There's been lots of publicity about a 'smoking ban'. The top deck of the bus is still full of smoke, the venue is still full of smoke and, most gratifying of all obviously, is the line of cancer patients in wheelchairs and heavily pregnant teenagers from Seacroft slouching at the hospital door dragging away. Who knows what would happen if smoking weren't banned on the whole hospital grounds? Not sure which side I'm on on this one...

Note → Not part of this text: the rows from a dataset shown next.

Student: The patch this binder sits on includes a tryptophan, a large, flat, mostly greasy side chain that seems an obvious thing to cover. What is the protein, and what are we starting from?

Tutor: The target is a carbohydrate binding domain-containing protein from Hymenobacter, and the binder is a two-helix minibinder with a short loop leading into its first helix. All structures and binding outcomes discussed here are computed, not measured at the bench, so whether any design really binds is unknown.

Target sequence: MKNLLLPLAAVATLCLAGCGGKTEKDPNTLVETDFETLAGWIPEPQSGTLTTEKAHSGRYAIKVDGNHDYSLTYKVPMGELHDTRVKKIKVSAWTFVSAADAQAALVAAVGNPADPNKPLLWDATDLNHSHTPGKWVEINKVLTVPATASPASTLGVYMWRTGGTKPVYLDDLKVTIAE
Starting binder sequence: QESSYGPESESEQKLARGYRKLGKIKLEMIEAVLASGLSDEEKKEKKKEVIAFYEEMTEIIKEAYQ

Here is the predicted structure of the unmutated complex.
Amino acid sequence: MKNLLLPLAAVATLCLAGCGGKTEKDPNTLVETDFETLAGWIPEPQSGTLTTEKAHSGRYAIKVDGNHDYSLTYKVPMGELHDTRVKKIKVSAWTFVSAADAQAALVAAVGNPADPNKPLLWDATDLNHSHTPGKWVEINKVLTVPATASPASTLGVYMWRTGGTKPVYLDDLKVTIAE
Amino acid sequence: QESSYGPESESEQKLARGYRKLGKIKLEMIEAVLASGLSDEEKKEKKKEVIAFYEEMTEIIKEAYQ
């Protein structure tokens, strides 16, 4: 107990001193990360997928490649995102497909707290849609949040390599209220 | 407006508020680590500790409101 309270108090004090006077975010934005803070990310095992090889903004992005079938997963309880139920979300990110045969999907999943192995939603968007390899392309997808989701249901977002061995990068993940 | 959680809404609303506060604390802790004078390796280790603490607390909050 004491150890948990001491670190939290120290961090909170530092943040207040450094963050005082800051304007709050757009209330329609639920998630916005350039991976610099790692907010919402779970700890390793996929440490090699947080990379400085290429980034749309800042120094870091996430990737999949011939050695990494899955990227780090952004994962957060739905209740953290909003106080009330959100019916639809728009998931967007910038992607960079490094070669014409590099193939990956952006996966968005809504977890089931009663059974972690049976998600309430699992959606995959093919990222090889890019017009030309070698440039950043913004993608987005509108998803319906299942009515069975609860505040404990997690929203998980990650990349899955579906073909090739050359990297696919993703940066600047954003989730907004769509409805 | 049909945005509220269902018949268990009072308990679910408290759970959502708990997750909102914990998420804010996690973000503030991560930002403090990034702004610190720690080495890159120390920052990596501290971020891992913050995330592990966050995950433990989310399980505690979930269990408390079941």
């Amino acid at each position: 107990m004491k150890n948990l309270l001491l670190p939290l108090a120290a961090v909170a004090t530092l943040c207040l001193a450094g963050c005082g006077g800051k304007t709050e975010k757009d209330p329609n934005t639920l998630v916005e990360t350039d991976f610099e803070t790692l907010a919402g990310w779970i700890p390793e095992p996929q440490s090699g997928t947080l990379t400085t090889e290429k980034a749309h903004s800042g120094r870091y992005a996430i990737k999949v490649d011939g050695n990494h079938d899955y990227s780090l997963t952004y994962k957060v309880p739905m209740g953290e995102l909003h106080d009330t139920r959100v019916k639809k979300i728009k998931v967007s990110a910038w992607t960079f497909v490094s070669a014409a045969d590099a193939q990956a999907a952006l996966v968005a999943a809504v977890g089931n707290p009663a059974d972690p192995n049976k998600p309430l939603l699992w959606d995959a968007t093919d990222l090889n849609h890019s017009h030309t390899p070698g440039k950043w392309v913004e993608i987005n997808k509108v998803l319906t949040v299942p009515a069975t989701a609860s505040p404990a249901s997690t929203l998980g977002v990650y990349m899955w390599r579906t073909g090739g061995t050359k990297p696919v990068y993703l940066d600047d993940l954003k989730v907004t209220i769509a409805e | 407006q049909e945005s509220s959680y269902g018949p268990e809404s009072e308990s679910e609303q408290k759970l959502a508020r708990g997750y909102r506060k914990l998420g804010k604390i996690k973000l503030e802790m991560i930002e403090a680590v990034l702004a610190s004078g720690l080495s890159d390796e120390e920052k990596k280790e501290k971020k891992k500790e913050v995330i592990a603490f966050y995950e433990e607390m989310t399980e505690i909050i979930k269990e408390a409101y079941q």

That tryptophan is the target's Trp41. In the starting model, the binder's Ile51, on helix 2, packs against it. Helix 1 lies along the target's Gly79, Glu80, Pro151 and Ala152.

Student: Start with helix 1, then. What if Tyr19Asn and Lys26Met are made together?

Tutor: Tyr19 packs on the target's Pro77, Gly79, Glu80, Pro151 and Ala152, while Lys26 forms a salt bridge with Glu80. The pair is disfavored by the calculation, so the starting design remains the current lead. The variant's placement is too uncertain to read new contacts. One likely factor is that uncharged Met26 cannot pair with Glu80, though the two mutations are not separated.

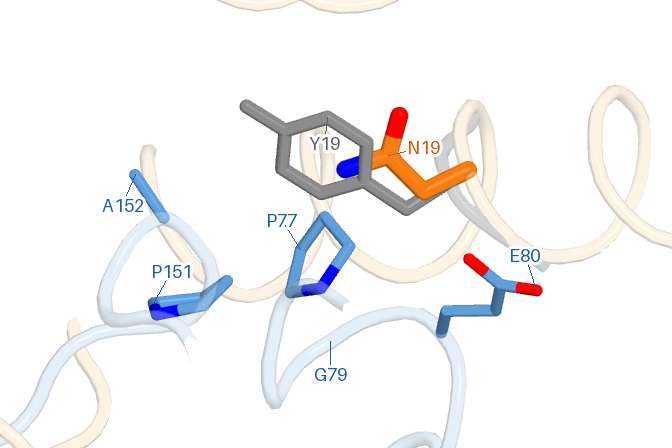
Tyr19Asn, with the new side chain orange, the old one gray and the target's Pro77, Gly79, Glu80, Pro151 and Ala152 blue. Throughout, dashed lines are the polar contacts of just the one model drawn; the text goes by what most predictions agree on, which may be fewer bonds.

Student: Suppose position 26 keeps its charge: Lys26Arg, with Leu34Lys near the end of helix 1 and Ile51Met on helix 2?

Now entering Harehills Chapeltown...

Only in Harehills (OK, maybe a few other places in the world) could one stand next to a woman with 2-inch long square nails, foot-long diamond earrings and a pink corduroy trilby - at a bus stop. She was beautiful too as it ‘appens. See, I’m an old softie at heart – or a leering pervert. I prefer leering pervert if you’re wondering. Hardly worth noting that the three times an hour buses came in a line within 2 minutes. Saw two mini-cabs. One barreled through the pedestrian crossing as the green man bleeped and the other did an illegal U-turn in front of me. It really is mad watching the traffic in Harehills. Watch for 10 minutes and you just won’t believe you haven’t seen a crash. There’s a ‘Leading multi-cultural supermarket’ opening soon too!

Monday, July 02, 2007


Excellent! - The local key cutting shop not only sells Blakey's segs (or 'shoe protectors') but also string vests. There's a Union Jack on the seg packet. I expect that means a firm in Britain imports them from China but you never know...Is the Union Jack a logo? 'spect so. I didn't inspect the string vests, I'm not that nostalgic.

...and let's hope that the bloke from the DIY shop who delivers gas cylinders in a small flatback isn't obviously a Muslim or he'll probably be getting shot this morning.